[Start of Attachment]
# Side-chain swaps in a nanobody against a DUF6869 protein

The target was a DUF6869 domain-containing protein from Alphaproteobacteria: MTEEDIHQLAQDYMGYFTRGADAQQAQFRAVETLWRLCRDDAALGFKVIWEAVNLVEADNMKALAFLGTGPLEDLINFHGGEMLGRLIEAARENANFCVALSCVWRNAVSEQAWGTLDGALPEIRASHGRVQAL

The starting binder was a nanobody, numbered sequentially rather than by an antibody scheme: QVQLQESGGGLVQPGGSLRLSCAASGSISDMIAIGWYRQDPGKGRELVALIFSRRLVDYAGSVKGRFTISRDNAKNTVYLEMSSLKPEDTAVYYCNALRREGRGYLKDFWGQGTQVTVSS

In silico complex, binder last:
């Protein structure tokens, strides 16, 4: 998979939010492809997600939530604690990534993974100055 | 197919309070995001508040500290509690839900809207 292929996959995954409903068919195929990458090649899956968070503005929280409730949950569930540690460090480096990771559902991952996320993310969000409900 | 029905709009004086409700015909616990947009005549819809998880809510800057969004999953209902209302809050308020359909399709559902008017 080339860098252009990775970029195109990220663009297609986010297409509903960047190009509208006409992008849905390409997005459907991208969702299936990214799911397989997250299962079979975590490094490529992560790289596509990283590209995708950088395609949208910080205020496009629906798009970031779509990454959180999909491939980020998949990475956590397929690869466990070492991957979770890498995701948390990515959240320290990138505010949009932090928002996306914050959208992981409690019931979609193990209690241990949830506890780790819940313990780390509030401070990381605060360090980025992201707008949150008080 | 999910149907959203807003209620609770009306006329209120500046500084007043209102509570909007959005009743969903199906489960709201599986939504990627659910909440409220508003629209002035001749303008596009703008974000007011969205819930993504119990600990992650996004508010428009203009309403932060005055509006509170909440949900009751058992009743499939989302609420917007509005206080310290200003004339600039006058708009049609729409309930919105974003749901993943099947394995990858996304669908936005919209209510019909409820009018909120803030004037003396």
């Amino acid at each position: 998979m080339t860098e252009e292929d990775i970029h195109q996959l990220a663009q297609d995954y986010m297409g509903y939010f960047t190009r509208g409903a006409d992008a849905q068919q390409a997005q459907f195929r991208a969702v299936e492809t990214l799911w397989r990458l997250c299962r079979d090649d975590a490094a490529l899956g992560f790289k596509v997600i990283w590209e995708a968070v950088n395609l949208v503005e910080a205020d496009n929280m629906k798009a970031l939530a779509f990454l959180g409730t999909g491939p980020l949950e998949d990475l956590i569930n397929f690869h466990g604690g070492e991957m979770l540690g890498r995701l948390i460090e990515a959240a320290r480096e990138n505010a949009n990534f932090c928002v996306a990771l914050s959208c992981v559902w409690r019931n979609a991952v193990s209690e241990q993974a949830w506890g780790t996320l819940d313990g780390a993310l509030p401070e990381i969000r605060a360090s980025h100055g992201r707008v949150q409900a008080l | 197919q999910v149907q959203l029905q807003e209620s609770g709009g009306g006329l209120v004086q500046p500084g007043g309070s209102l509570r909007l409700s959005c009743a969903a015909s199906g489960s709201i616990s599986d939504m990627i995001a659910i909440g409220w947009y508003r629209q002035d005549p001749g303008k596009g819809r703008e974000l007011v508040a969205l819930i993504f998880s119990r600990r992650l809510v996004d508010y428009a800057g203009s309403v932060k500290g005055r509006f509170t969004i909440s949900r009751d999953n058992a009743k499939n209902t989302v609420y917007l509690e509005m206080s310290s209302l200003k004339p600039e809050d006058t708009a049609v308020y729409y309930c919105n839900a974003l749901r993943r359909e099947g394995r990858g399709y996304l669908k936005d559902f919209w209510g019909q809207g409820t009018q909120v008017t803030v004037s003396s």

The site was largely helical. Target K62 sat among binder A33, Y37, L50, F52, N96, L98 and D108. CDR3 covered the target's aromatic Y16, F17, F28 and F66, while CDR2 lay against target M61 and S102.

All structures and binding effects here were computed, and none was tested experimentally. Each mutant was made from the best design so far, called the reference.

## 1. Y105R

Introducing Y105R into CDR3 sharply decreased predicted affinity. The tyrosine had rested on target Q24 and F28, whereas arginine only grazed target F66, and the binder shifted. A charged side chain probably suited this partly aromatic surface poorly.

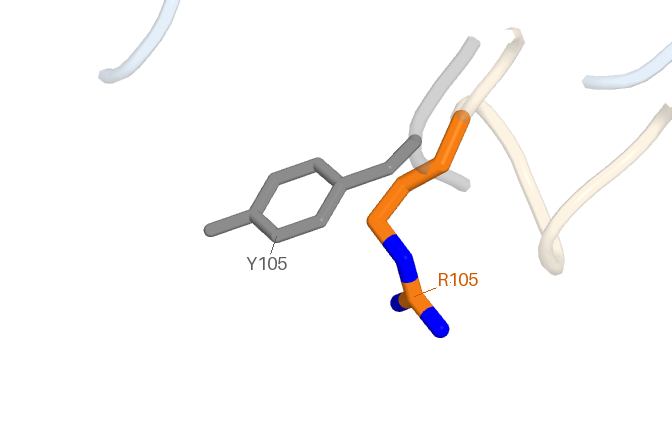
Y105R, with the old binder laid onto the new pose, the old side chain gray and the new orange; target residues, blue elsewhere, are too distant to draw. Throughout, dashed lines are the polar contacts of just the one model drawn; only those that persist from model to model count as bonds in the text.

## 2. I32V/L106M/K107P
[End of Attachment]
> _TASK_
Up to and including the line with "In silico complex, binder", write out the records above exactly, starting from their first line.

> _EXPECTED OUTPUT_
# Side-chain swaps in a nanobody against a DUF6869 protein

The target was a DUF6869 domain-containing protein from Alphaproteobacteria: MTEEDIHQLAQDYMGYFTRGADAQQAQFRAVETLWRLCRDDAALGFKVIWEAVNLVEADNMKALAFLGTGPLEDLINFHGGEMLGRLIEAARENANFCVALSCVWRNAVSEQAWGTLDGALPEIRASHGRVQAL

The starting binder was a nanobody, numbered sequentially rather than by an antibody scheme: QVQLQESGGGLVQPGGSLRLSCAASGSISDMIAIGWYRQDPGKGRELVALIFSRRLVDYAGSVKGRFTISRDNAKNTVYLEMSSLKPEDTAVYYCNALRREGRGYLKDFWGQGTQVTVSS

In silico complex, binder last:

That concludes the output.